### Description of the task
Omit any picture, and return the remaining data exactly as written.

### Dataset excerpts
■ ■ ■ ■

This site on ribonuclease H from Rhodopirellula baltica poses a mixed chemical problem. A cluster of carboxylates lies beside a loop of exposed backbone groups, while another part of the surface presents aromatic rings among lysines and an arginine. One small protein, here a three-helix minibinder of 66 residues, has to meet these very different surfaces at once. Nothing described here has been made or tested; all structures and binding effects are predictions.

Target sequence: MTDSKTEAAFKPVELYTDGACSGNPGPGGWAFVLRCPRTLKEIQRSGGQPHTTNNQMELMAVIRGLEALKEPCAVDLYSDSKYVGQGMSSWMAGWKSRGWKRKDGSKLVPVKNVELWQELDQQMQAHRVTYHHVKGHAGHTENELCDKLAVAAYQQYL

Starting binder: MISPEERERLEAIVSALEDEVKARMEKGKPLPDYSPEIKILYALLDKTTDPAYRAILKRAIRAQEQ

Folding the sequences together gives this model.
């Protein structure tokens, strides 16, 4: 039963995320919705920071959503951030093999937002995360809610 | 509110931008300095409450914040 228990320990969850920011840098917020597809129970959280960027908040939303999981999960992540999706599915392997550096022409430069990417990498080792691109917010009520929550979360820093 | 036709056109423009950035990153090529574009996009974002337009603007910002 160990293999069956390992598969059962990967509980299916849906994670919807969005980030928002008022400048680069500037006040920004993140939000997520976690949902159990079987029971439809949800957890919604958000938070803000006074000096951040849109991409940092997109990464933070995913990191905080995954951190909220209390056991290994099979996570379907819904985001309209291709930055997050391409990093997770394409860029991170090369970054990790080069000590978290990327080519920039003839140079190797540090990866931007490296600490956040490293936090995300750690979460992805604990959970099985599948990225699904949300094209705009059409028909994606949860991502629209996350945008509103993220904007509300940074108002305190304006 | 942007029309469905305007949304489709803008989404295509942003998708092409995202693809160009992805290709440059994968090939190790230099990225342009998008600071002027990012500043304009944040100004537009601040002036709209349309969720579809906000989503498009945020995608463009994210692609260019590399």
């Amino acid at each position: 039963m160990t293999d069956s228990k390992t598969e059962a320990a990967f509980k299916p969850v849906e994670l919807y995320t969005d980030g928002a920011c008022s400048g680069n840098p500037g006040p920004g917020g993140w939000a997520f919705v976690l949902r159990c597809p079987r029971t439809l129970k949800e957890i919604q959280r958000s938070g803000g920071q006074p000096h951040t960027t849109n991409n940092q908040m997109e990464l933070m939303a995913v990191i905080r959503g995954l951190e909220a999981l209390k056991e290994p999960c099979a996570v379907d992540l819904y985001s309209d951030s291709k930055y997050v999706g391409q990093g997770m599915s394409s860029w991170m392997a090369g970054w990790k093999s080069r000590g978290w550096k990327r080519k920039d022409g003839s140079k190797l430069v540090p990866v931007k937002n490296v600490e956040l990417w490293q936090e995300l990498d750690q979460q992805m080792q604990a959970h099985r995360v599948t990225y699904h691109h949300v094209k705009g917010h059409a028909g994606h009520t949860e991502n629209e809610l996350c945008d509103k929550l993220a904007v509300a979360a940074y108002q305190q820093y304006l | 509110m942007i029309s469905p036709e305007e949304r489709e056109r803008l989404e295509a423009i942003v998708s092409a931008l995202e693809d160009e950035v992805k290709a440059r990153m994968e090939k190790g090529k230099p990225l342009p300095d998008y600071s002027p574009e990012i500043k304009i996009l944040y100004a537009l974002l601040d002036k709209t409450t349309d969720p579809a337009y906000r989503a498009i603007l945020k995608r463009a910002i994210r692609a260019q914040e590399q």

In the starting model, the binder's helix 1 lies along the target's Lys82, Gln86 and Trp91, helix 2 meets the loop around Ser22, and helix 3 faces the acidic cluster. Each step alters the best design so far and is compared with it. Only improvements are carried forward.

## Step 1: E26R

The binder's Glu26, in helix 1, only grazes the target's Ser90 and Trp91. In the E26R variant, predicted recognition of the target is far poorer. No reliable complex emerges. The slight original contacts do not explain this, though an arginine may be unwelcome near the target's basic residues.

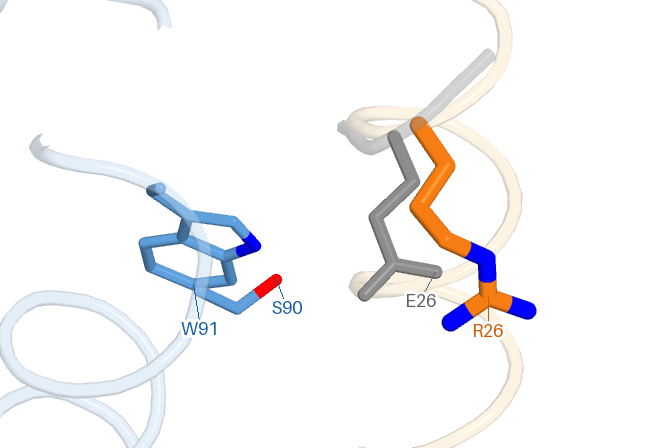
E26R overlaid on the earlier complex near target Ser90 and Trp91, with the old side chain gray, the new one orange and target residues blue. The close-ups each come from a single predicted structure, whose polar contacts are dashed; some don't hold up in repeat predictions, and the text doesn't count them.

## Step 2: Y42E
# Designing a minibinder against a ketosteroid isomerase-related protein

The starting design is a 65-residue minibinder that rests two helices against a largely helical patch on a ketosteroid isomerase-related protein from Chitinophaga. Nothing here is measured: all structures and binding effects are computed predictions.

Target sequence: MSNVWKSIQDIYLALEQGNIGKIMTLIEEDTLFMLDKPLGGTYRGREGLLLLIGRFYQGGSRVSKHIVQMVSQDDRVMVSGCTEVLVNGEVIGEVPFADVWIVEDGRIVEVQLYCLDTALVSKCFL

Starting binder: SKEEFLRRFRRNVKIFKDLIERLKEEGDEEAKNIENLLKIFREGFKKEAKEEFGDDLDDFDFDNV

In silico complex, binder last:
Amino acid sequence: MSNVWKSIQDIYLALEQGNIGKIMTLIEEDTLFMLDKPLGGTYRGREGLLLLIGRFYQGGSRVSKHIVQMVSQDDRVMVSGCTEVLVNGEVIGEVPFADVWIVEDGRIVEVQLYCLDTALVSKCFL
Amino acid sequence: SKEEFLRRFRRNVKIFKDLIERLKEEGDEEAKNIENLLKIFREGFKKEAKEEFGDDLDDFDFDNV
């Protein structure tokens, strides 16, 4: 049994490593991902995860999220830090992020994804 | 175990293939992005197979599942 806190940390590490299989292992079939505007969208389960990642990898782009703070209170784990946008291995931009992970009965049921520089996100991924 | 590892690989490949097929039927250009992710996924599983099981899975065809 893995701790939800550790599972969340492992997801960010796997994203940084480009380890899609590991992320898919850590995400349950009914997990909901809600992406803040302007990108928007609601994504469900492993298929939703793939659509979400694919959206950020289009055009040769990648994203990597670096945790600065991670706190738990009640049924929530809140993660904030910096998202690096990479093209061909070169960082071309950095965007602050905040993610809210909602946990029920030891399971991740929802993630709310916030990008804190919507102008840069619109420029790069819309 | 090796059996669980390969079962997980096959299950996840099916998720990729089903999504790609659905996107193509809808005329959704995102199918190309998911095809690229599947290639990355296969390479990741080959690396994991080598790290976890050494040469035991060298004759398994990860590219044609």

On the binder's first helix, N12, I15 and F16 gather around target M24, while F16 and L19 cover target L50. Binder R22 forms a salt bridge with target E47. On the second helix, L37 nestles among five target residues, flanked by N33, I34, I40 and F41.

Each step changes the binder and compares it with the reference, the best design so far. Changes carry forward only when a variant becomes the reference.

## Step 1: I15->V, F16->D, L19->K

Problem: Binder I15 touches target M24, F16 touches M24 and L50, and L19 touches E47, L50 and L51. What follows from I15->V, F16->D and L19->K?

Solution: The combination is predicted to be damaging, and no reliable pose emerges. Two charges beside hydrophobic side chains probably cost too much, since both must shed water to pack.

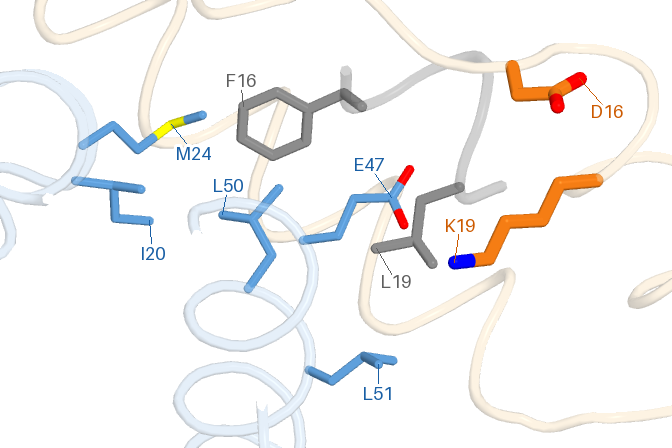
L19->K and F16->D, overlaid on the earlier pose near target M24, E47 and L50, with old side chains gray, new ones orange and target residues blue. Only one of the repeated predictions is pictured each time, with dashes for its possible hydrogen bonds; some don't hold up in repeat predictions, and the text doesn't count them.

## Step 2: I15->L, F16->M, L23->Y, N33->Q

■ ■ ■ ■

### Response area
This site on ribonuclease H from Rhodopirellula baltica poses a mixed chemical problem. A cluster of carboxylates lies beside a loop of exposed backbone groups, while another part of the surface presents aromatic rings among lysines and an arginine. One small protein, here a three-helix minibinder of 66 residues, has to meet these very different surfaces at once. Nothing described here has been made or tested; all structures and binding effects are predictions.

Target sequence: MTDSKTEAAFKPVELYTDGACSGNPGPGGWAFVLRCPRTLKEIQRSGGQPHTTNNQMELMAVIRGLEALKEPCAVDLYSDSKYVGQGMSSWMAGWKSRGWKRKDGSKLVPVKNVELWQELDQQMQAHRVTYHHVKGHAGHTENELCDKLAVAAYQQYL

Starting binder: MISPEERERLEAIVSALEDEVKARMEKGKPLPDYSPEIKILYALLDKTTDPAYRAILKRAIRAQEQ

Folding the sequences together gives this model.
């Protein structure tokens, strides 16, 4: 039963995320919705920071959503951030093999937002995360809610 | 509110931008300095409450914040 228990320990969850920011840098917020597809129970959280960027908040939303999981999960992540999706599915392997550096022409430069990417990498080792691109917010009520929550979360820093 | 036709056109423009950035990153090529574009996009974002337009603007910002 160990293999069956390992598969059962990967509980299916849906994670919807969005980030928002008022400048680069500037006040920004993140939000997520976690949902159990079987029971439809949800957890919604958000938070803000006074000096951040849109991409940092997109990464933070995913990191905080995954951190909220209390056991290994099979996570379907819904985001309209291709930055997050391409990093997770394409860029991170090369970054990790080069000590978290990327080519920039003839140079190797540090990866931007490296600490956040490293936090995300750690979460992805604990959970099985599948990225699904949300094209705009059409028909994606949860991502629209996350945008509103993220904007509300940074108002305190304006 | 942007029309469905305007949304489709803008989404295509942003998708092409995202693809160009992805290709440059994968090939190790230099990225342009998008600071002027990012500043304009944040100004537009601040002036709209349309969720579809906000989503498009945020995608463009994210692609260019590399």
């Amino acid at each position: 039963m160990t293999d069956s228990k390992t598969e059962a320990a990967f509980k299916p969850v849906e994670l919807y995320t969005d980030g928002a920011c008022s400048g680069n840098p500037g006040p920004g917020g993140w939000a997520f919705v976690l949902r159990c597809p079987r029971t439809l129970k949800e957890i919604q959280r958000s938070g803000g920071q006074p000096h951040t960027t849109n991409n940092q908040m997109e990464l933070m939303a995913v990191i905080r959503g995954l951190e909220a999981l209390k056991e290994p999960c099979a996570v379907d992540l819904y985001s309209d951030s291709k930055y997050v999706g391409q990093g997770m599915s394409s860029w991170m392997a090369g970054w990790k093999s080069r000590g978290w550096k990327r080519k920039d022409g003839s140079k190797l430069v540090p990866v931007k937002n490296v600490e956040l990417w490293q936090e995300l990498d750690q979460q992805m080792q604990a959970h099985r995360v599948t990225y699904h691109h949300v094209k705009g917010h059409a028909g994606h009520t949860e991502n629209e809610l996350c945008d509103k929550l993220a904007v509300a979360a940074y108002q305190q820093y304006l | 509110m942007i029309s469905p036709e305007e949304r489709e056109r803008l989404e295509a423009i942003v998708s092409a931008l995202e693809d160009e950035v992805k290709a440059r990153m994968e090939k190790g090529k230099p990225l342009p300095d998008y600071s002027p574009e990012i500043k304009i996009l944040y100004a537009l974002l601040d002036k709209t409450t349309d969720p579809a337009y906000r989503a498009i603007l945020k995608r463009a910002i994210r692609a260019q914040e590399q």

In the starting model, the binder's helix 1 lies along the target's Lys82, Gln86 and Trp91, helix 2 meets the loop around Ser22, and helix 3 faces the acidic cluster. Each step alters the best design so far and is compared with it. Only improvements are carried forward.

## Step 1: E26R

The binder's Glu26, in helix 1, only grazes the target's Ser90 and Trp91. In the E26R variant, predicted recognition of the target is far poorer. No reliable complex emerges. The slight original contacts do not explain this, though an arginine may be unwelcome near the target's basic residues.

E26R overlaid on the earlier complex near target Ser90 and Trp91, with the old side chain gray, the new one orange and target residues blue. The close-ups each come from a single predicted structure, whose polar contacts are dashed; some don't hold up in repeat predictions, and the text doesn't count them.

## Step 2: Y42E
# Designing a minibinder against a ketosteroid isomerase-related protein

The starting design is a 65-residue minibinder that rests two helices against a largely helical patch on a ketosteroid isomerase-related protein from Chitinophaga. Nothing here is measured: all structures and binding effects are computed predictions.

Target sequence: MSNVWKSIQDIYLALEQGNIGKIMTLIEEDTLFMLDKPLGGTYRGREGLLLLIGRFYQGGSRVSKHIVQMVSQDDRVMVSGCTEVLVNGEVIGEVPFADVWIVEDGRIVEVQLYCLDTALVSKCFL

Starting binder: SKEEFLRRFRRNVKIFKDLIERLKEEGDEEAKNIENLLKIFREGFKKEAKEEFGDDLDDFDFDNV

In silico complex, binder last:
Amino acid sequence: MSNVWKSIQDIYLALEQGNIGKIMTLIEEDTLFMLDKPLGGTYRGREGLLLLIGRFYQGGSRVSKHIVQMVSQDDRVMVSGCTEVLVNGEVIGEVPFADVWIVEDGRIVEVQLYCLDTALVSKCFL
Amino acid sequence: SKEEFLRRFRRNVKIFKDLIERLKEEGDEEAKNIENLLKIFREGFKKEAKEEFGDDLDDFDFDNV
């Protein structure tokens, strides 16, 4: 049994490593991902995860999220830090992020994804 | 175990293939992005197979599942 806190940390590490299989292992079939505007969208389960990642990898782009703070209170784990946008291995931009992970009965049921520089996100991924 | 590892690989490949097929039927250009992710996924599983099981899975065809 893995701790939800550790599972969340492992997801960010796997994203940084480009380890899609590991992320898919850590995400349950009914997990909901809600992406803040302007990108928007609601994504469900492993298929939703793939659509979400694919959206950020289009055009040769990648994203990597670096945790600065991670706190738990009640049924929530809140993660904030910096998202690096990479093209061909070169960082071309950095965007602050905040993610809210909602946990029920030891399971991740929802993630709310916030990008804190919507102008840069619109420029790069819309 | 090796059996669980390969079962997980096959299950996840099916998720990729089903999504790609659905996107193509809808005329959704995102199918190309998911095809690229599947290639990355296969390479990741080959690396994991080598790290976890050494040469035991060298004759398994990860590219044609």

On the binder's first helix, N12, I15 and F16 gather around target M24, while F16 and L19 cover target L50. Binder R22 forms a salt bridge with target E47. On the second helix, L37 nestles among five target residues, flanked by N33, I34, I40 and F41.

Each step changes the binder and compares it with the reference, the best design so far. Changes carry forward only when a variant becomes the reference.

## Step 1: I15->V, F16->D, L19->K

Problem: Binder I15 touches target M24, F16 touches M24 and L50, and L19 touches E47, L50 and L51. What follows from I15->V, F16->D and L19->K?

Solution: The combination is predicted to be damaging, and no reliable pose emerges. Two charges beside hydrophobic side chains probably cost too much, since both must shed water to pack.

L19->K and F16->D, overlaid on the earlier pose near target M24, E47 and L50, with old side chains gray, new ones orange and target residues blue. Only one of the repeated predictions is pictured each time, with dashes for its possible hydrogen bonds; some don't hold up in repeat predictions, and the text doesn't count them.

## Step 2: I15->L, F16->M, L23->Y, N33->Q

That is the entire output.